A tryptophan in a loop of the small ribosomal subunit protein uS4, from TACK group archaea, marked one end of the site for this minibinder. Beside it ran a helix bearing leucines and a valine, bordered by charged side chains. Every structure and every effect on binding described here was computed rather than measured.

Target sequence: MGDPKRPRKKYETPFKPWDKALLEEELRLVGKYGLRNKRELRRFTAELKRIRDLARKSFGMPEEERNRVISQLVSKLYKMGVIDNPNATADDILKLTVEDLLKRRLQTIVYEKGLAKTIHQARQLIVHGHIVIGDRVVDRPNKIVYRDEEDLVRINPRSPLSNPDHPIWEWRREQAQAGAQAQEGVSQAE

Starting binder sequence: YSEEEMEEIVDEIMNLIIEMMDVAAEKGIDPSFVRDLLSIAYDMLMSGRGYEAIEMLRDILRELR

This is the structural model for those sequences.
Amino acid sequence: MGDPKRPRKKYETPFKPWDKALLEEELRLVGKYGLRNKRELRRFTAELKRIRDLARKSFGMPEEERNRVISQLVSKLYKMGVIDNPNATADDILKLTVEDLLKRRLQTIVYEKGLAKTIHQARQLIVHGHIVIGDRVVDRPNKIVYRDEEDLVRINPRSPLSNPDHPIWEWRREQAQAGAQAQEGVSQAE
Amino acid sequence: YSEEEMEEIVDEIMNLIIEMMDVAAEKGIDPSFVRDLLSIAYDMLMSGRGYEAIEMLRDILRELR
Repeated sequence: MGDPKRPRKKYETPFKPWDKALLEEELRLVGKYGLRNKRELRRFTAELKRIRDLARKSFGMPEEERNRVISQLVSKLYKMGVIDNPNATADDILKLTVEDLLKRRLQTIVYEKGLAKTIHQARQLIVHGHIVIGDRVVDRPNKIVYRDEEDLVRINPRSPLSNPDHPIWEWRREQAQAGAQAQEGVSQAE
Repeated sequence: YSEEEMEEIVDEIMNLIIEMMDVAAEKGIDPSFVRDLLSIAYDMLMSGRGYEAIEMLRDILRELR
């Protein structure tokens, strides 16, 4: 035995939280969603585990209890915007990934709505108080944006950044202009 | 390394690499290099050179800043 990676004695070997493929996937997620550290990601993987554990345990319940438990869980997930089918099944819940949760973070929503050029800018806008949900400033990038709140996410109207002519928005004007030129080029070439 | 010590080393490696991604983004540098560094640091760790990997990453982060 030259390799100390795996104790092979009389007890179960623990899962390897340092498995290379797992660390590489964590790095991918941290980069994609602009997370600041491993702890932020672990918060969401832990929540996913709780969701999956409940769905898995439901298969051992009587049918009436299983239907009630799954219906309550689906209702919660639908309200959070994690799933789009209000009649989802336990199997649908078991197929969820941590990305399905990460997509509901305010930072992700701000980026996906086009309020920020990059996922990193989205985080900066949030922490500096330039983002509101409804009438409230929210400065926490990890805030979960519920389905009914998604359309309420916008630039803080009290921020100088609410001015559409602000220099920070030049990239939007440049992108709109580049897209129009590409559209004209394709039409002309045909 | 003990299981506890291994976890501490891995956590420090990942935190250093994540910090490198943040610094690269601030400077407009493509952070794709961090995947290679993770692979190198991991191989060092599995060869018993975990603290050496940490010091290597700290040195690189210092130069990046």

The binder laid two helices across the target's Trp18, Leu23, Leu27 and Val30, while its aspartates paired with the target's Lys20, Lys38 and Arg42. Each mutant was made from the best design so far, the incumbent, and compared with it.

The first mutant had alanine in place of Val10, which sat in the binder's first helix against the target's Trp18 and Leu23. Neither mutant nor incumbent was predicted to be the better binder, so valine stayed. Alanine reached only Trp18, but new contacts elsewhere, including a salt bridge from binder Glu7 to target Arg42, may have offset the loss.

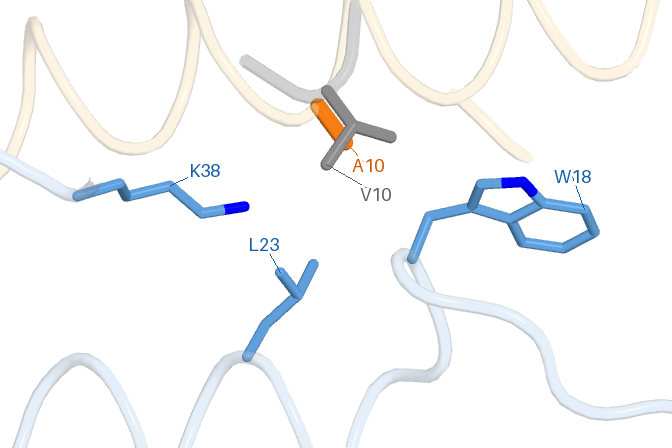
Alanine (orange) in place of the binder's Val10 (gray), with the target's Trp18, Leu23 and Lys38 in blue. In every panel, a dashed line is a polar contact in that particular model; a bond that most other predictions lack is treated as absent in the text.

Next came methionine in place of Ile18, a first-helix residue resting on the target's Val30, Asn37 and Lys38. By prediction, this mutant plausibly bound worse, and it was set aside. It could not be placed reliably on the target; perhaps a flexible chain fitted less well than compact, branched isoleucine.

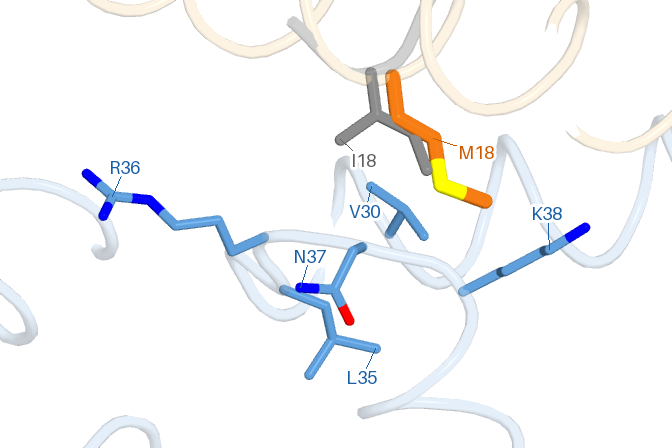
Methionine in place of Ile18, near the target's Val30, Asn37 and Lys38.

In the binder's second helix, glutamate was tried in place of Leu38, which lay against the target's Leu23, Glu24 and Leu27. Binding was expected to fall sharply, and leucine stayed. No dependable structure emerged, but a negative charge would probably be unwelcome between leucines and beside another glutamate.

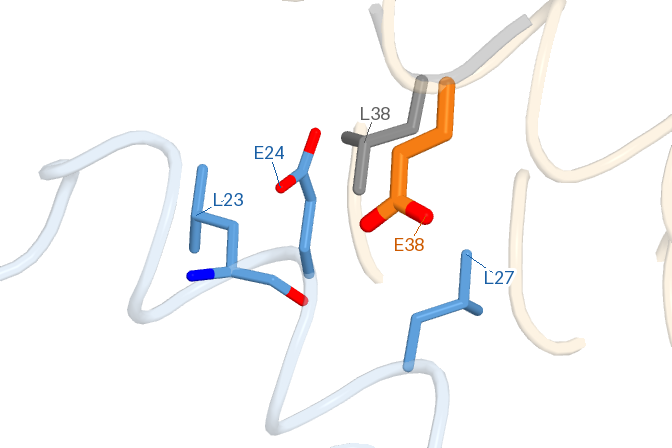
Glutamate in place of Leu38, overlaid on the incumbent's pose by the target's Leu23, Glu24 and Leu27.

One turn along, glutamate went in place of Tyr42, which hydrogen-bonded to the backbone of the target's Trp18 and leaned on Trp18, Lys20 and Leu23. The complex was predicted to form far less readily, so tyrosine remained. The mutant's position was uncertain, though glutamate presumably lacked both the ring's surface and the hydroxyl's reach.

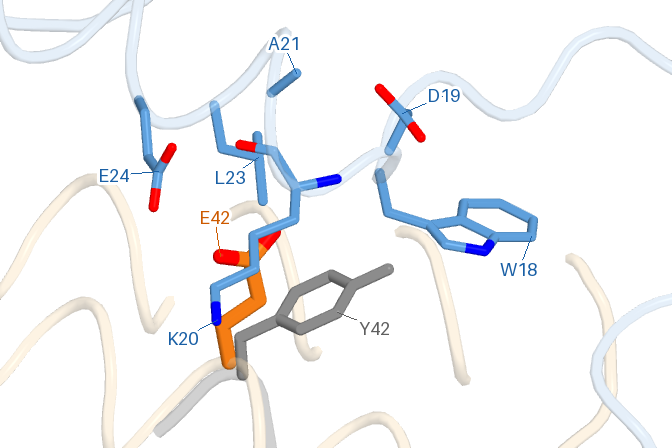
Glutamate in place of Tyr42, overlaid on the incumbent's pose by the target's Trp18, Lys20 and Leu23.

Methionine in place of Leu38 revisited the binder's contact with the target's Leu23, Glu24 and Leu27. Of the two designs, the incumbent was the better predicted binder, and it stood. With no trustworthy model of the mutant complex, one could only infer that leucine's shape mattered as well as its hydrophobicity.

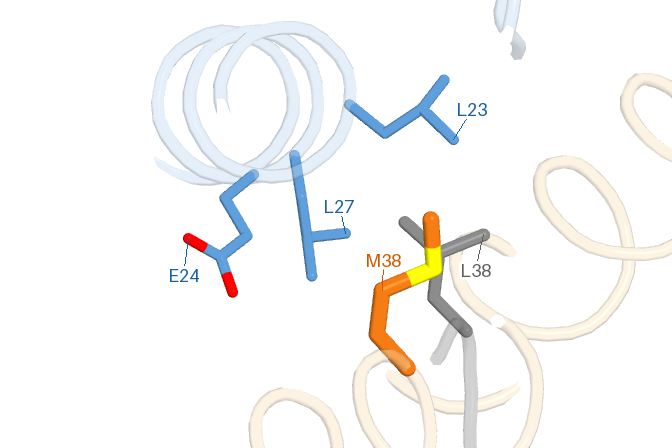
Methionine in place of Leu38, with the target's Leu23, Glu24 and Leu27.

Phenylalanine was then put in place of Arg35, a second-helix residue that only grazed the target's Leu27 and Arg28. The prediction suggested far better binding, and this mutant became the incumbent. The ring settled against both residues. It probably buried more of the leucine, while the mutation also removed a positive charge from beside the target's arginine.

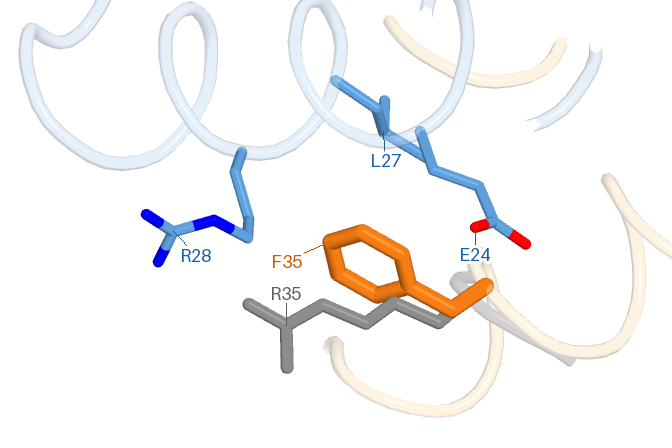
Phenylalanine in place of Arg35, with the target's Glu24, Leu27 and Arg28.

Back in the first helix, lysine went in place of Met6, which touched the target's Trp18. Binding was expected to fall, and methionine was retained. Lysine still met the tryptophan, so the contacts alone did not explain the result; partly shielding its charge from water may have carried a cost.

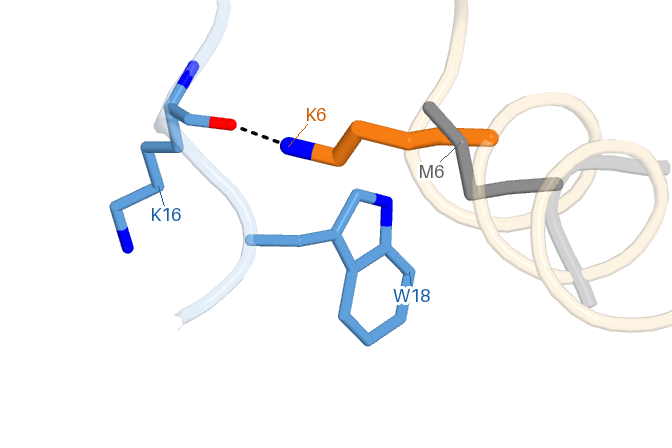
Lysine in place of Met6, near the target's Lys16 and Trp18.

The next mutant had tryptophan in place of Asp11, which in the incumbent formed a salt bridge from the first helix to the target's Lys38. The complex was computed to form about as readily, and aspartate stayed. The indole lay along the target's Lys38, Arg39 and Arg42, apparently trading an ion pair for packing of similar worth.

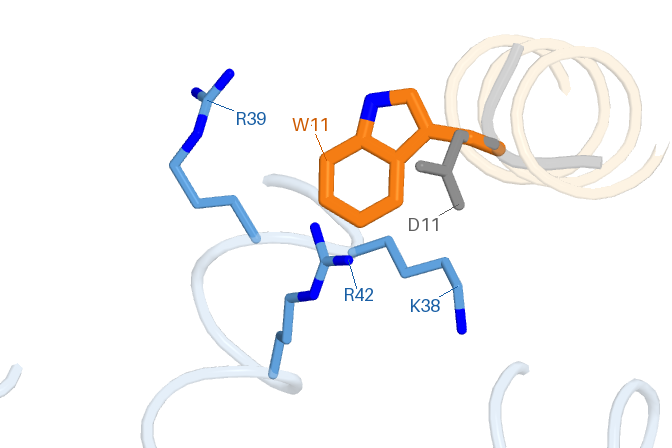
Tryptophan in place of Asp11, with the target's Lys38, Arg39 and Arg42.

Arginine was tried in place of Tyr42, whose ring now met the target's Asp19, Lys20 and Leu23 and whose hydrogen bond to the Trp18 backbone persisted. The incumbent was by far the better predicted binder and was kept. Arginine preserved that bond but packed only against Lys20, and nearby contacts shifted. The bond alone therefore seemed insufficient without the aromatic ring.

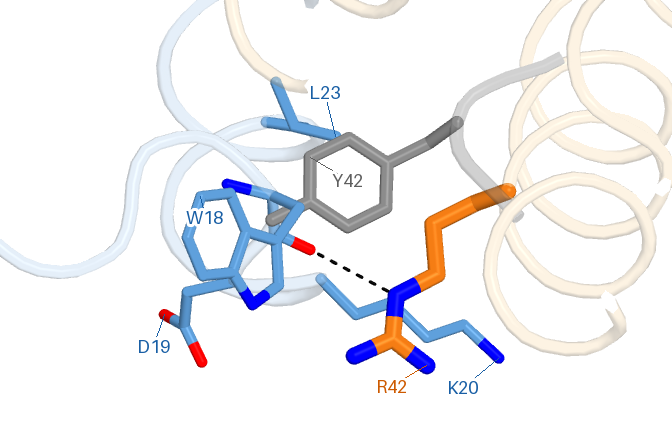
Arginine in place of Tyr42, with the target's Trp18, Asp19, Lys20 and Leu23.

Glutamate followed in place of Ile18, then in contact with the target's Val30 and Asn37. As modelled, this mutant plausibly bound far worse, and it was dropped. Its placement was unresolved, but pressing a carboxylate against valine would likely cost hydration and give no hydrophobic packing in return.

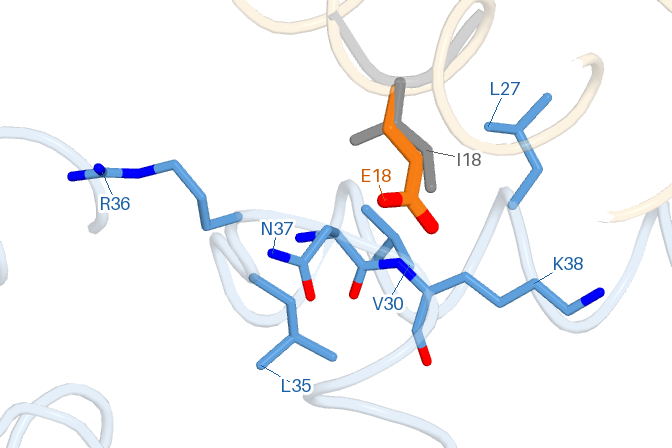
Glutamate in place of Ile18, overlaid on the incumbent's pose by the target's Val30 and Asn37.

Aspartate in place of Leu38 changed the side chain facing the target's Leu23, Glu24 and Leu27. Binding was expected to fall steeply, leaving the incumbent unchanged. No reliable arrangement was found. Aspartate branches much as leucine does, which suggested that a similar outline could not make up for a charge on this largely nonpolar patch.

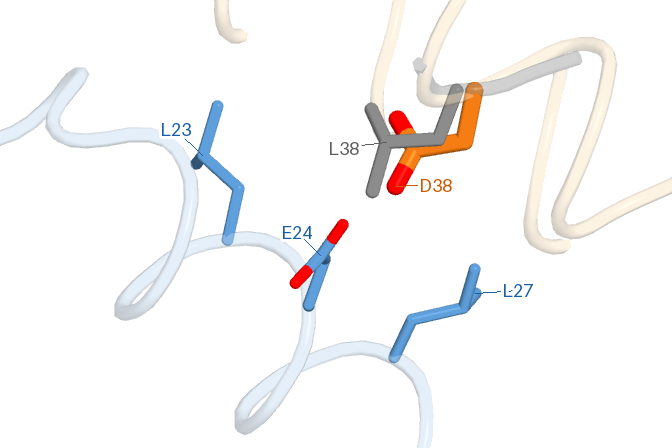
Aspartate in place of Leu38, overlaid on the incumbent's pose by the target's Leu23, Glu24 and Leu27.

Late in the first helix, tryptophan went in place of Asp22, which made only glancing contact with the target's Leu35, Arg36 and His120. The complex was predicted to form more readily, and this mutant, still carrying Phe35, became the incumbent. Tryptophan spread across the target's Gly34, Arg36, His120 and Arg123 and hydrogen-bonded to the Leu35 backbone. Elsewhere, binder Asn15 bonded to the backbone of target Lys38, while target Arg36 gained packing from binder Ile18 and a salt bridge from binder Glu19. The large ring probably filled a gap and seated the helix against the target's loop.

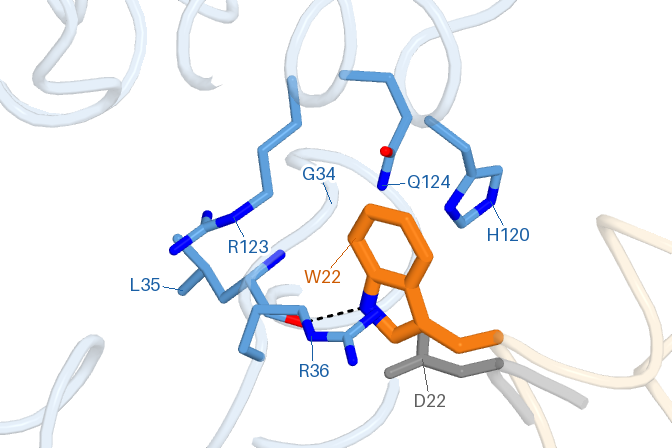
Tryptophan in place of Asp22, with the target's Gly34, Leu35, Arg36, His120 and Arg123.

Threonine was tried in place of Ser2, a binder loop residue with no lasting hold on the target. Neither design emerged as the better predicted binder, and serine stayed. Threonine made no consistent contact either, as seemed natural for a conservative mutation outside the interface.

- _PROMPT_
Your answer must be the exact lines from the records above, from the one containing "Aspartate in place of Leu38 changed" through the one containing "Tryptophan in place of Asp22, with", both included, with every picture left out.

- _YOUR SOLUTION_
Aspartate in place of Leu38 changed the side chain facing the target's Leu23, Glu24 and Leu27. Binding was expected to fall steeply, leaving the incumbent unchanged. No reliable arrangement was found. Aspartate branches much as leucine does, which suggested that a similar outline could not make up for a charge on this largely nonpolar patch.

Aspartate in place of Leu38, overlaid on the incumbent's pose by the target's Leu23, Glu24 and Leu27.

Late in the first helix, tryptophan went in place of Asp22, which made only glancing contact with the target's Leu35, Arg36 and His120. The complex was predicted to form more readily, and this mutant, still carrying Phe35, became the incumbent. Tryptophan spread across the target's Gly34, Arg36, His120 and Arg123 and hydrogen-bonded to the Leu35 backbone. Elsewhere, binder Asn15 bonded to the backbone of target Lys38, while target Arg36 gained packing from binder Ile18 and a salt bridge from binder Glu19. The large ring probably filled a gap and seated the helix against the target's loop.

Tryptophan in place of Asp22, with the target's Gly34, Leu35, Arg36, His120 and Arg123.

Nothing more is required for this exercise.